Although a majority of women in both groups had no significant fibrosis according to APRI, coinfected women, as expected, were more likely to have advanced fibrosis. More than 80% of all tests showing moderate fibrosis and more than 90% showing significant fibrosis were from coinfected participants.


  • For both HIV/HCV coinfected and HIV monoinfected women, higher plasma HIV RNA and lower CD4 count were significantly associated with worse liver fibrosis according to APRI scores; use of ART, however, did not have a significant effect.
  • Older age and higher baseline HCV RNA were also significant predictors for the coinfected group.
  • Among coinfected women, having a higher percentage of activated CD4 cells -- but not activated CD8 cells -- was significantly associated with higher APRI scores after adjusting for demographic variables and HIV and HCV viral load.
  • Conversely, having more resting CD4 and CD8 cells predicted less fibrosis.
  • In contrast, among HIV monoinfected women, links between CD4 or CD8 activation and APRI scores did not reach statistical significance.
  • Similar patterns were observed for FIB-4 scores.

"CD4 activation is associated with markers of liver fibrosis in HIV/HCV co-infected women, independent of HIV RNA level," the researchers concluded.

Based on these findings, they suggested that "T-cell activation may play a role in the pathogenesis of liver fibrosis," and recommended that "targeted treatments to reduce T-cell activation should be evaluated to reduce incidence of liver fibrosis in HIV/HCV coinfected patients."

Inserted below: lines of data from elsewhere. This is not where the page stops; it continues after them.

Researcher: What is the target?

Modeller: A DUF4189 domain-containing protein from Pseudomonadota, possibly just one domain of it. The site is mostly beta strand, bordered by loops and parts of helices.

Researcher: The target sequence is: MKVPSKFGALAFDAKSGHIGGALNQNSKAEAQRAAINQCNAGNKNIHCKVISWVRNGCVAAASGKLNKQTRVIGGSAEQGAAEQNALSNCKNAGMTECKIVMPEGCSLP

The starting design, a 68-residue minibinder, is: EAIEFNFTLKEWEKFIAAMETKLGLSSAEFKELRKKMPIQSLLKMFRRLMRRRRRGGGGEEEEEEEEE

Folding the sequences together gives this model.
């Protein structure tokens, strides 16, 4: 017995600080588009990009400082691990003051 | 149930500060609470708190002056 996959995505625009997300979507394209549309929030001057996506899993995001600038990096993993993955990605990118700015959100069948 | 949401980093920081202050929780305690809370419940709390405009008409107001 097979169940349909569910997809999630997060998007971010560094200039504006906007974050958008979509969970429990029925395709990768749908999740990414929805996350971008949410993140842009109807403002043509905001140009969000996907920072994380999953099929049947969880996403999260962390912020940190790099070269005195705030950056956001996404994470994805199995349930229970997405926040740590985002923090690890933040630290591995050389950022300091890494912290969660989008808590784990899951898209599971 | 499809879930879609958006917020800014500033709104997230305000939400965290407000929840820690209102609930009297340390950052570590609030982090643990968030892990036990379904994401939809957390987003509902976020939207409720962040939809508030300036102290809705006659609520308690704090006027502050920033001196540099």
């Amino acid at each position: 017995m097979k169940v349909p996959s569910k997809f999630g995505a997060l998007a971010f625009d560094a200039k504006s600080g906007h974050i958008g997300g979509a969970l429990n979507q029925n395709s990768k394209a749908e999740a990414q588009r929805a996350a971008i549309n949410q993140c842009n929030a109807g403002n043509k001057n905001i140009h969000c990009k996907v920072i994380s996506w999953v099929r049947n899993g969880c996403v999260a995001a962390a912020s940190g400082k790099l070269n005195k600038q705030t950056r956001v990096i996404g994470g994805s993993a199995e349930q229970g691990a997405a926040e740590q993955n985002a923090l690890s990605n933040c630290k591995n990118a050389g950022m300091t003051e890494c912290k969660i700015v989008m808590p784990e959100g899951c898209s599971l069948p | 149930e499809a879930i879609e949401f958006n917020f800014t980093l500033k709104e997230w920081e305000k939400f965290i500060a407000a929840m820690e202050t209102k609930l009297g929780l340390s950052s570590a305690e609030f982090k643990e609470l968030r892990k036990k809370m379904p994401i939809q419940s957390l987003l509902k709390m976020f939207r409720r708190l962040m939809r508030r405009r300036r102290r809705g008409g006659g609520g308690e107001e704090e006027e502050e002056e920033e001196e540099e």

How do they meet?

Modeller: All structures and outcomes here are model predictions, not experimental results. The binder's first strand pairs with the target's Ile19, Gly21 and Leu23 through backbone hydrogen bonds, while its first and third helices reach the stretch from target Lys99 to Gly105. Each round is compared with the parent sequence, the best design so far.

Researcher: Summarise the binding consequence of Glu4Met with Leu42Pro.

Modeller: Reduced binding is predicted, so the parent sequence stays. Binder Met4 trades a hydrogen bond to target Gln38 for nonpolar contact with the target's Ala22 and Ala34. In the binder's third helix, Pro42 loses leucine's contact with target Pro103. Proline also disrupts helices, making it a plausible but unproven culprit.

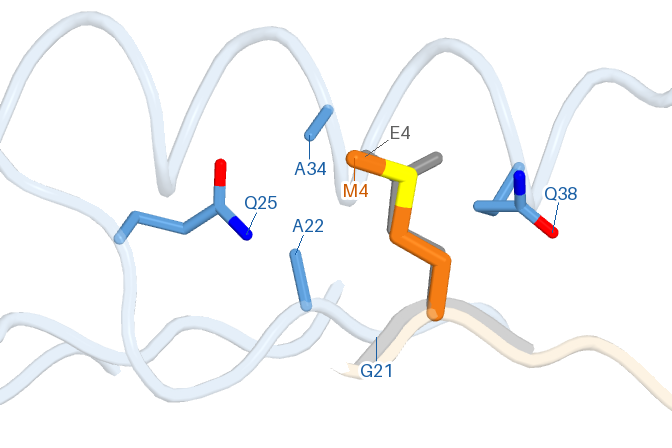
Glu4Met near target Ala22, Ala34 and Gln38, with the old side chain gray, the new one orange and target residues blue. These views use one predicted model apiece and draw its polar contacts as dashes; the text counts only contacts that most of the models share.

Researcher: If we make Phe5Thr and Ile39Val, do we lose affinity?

A limitation of this study is that most participants were either not on ART or were taking less effective and more toxic older antiretroviral regimens, so further study is needed on the effects of long-term immune activation on liver disease and liver-related mortality in the modern ART era.

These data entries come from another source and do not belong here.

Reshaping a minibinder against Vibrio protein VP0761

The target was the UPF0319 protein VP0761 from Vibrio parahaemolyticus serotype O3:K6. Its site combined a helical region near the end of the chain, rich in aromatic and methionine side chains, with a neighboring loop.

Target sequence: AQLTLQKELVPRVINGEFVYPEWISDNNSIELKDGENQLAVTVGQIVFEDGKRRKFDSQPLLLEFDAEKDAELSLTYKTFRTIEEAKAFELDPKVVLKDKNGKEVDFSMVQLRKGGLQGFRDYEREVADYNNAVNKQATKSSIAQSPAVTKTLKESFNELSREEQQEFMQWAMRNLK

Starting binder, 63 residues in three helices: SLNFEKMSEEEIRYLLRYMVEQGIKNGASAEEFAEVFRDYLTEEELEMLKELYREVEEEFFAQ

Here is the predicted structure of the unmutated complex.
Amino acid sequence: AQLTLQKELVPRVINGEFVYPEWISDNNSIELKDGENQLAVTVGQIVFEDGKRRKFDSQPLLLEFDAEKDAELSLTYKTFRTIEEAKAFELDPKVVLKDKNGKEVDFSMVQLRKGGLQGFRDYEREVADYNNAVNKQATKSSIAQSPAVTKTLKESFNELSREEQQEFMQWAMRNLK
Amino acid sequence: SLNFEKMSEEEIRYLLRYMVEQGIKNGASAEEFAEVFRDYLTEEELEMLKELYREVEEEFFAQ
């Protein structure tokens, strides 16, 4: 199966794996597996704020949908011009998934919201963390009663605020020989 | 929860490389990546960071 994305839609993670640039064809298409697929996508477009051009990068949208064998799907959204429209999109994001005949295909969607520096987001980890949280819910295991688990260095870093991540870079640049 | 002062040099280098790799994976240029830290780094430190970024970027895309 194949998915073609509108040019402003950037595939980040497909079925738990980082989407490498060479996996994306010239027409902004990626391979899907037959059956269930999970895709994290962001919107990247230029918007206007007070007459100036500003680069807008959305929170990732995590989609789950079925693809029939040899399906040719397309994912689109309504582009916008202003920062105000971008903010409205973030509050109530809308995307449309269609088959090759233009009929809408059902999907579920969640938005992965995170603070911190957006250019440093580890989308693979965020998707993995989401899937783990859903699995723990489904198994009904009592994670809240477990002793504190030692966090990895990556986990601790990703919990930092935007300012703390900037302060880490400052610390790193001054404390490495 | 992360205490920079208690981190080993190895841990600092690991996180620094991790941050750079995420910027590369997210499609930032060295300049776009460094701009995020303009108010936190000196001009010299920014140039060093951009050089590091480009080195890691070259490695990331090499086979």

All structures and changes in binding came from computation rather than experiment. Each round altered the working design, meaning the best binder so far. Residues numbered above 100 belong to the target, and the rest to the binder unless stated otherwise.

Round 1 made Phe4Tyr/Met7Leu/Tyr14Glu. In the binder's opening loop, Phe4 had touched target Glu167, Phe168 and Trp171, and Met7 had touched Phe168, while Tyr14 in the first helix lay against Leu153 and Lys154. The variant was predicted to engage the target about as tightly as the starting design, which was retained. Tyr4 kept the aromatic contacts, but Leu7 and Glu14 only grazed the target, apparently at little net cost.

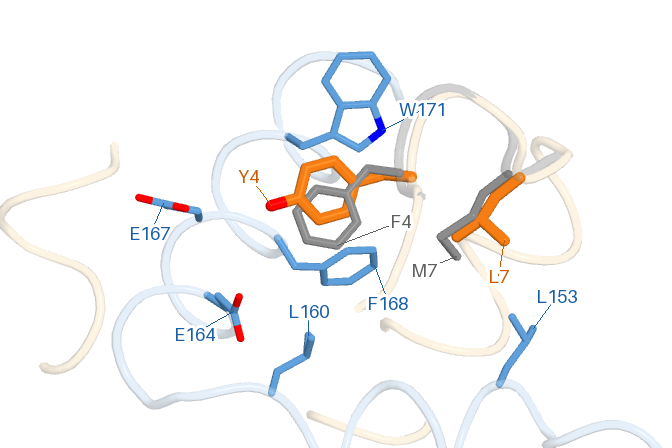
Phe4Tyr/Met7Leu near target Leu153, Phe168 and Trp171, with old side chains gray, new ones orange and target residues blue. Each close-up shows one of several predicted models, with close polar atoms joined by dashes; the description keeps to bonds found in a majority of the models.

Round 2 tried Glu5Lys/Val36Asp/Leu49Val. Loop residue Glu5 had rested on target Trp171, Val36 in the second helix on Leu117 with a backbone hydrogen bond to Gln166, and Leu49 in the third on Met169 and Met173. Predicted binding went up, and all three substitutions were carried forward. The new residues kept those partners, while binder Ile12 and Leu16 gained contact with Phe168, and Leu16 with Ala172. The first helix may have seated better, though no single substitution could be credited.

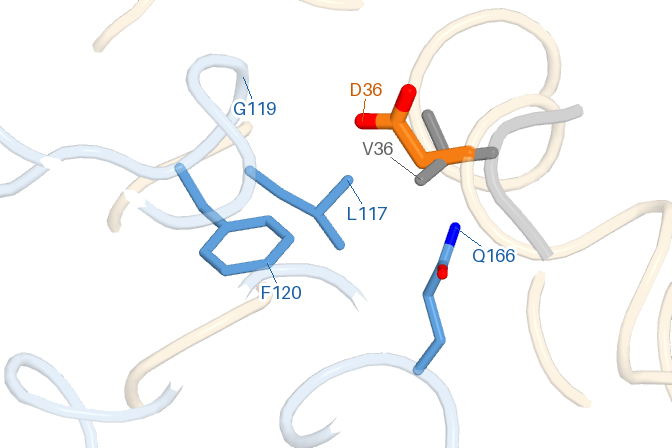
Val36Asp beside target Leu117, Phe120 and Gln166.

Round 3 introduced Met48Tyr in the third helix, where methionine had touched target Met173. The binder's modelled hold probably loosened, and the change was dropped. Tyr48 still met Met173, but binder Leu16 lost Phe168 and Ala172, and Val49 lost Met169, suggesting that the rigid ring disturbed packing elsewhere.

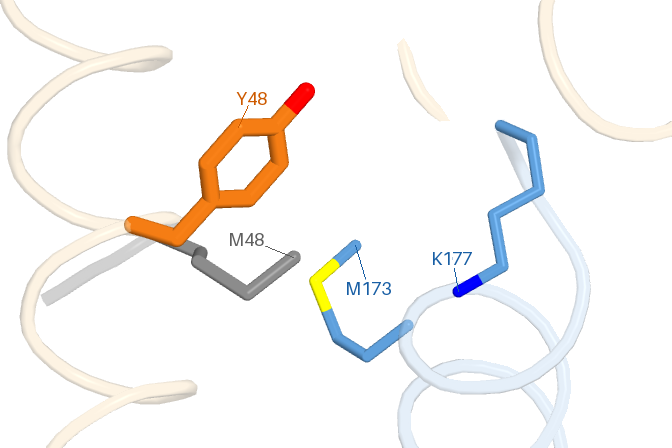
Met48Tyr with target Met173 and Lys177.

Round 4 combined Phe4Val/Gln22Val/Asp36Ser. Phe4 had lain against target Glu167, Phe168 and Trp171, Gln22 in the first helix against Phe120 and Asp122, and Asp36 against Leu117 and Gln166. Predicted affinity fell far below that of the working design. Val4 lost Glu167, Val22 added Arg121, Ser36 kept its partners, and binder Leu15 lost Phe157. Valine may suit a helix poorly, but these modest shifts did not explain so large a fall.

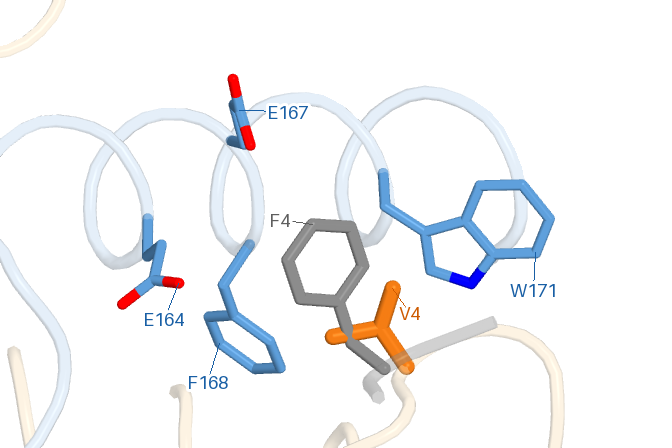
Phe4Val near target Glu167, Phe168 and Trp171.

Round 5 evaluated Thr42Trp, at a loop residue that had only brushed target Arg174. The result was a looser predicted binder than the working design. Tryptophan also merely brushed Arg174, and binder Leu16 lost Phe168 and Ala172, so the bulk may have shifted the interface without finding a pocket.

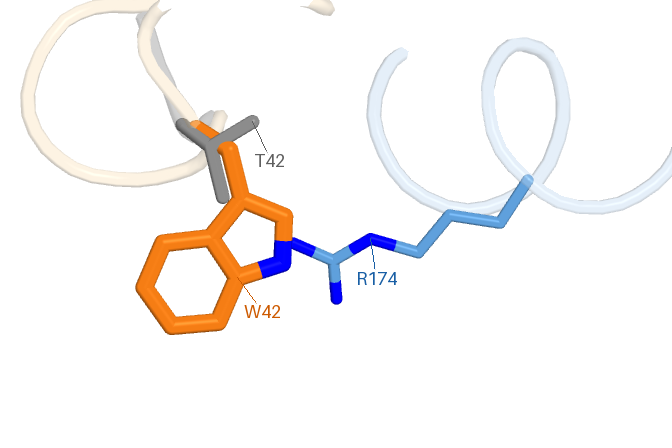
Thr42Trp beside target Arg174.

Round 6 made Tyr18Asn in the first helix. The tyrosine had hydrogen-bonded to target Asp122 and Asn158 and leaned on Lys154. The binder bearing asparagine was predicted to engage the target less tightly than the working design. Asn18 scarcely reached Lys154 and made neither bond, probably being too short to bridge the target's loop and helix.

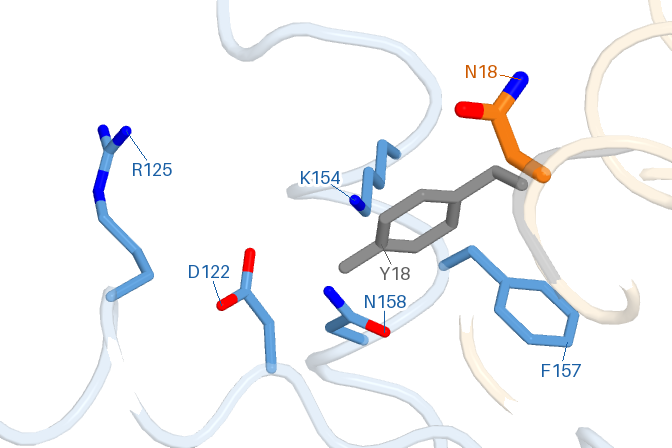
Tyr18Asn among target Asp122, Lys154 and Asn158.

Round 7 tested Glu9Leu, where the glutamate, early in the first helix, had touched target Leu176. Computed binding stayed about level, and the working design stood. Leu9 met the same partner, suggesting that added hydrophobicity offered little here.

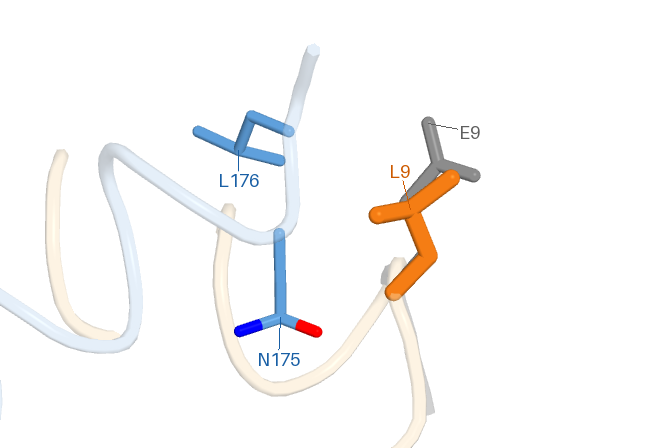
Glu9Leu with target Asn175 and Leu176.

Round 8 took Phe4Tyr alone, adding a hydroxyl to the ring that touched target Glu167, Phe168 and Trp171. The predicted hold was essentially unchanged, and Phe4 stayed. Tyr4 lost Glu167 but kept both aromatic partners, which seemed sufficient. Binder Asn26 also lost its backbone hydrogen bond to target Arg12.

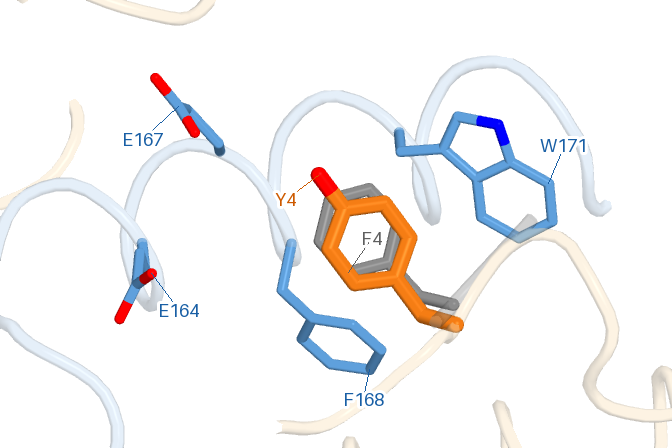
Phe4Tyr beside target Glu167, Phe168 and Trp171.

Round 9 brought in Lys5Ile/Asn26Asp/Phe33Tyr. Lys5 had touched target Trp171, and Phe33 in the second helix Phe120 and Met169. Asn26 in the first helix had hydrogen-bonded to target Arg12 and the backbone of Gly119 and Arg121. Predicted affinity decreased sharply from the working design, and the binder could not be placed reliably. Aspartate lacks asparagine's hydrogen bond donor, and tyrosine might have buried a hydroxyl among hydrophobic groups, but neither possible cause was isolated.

This analysis also did not look at hepatitis C treatment. Sustained virological response to interferon-based therapy has been shown to slow or halt fibrosis progression and reduce liver-related mortality, and the benefits are likely to be even greater with more effective direct-acting antiviral agents. 



E Operskalski, R Karim, S Christensen, A Kovacs, et al. Association of T cell activation with a non-invasive marker of liver fibrosis in HIV-infected women with and without hepatitis C co-infection. 2nd ID Week Conference (IDWeek 2013). San Francisco. October 2-6, 2013. Abstract 74.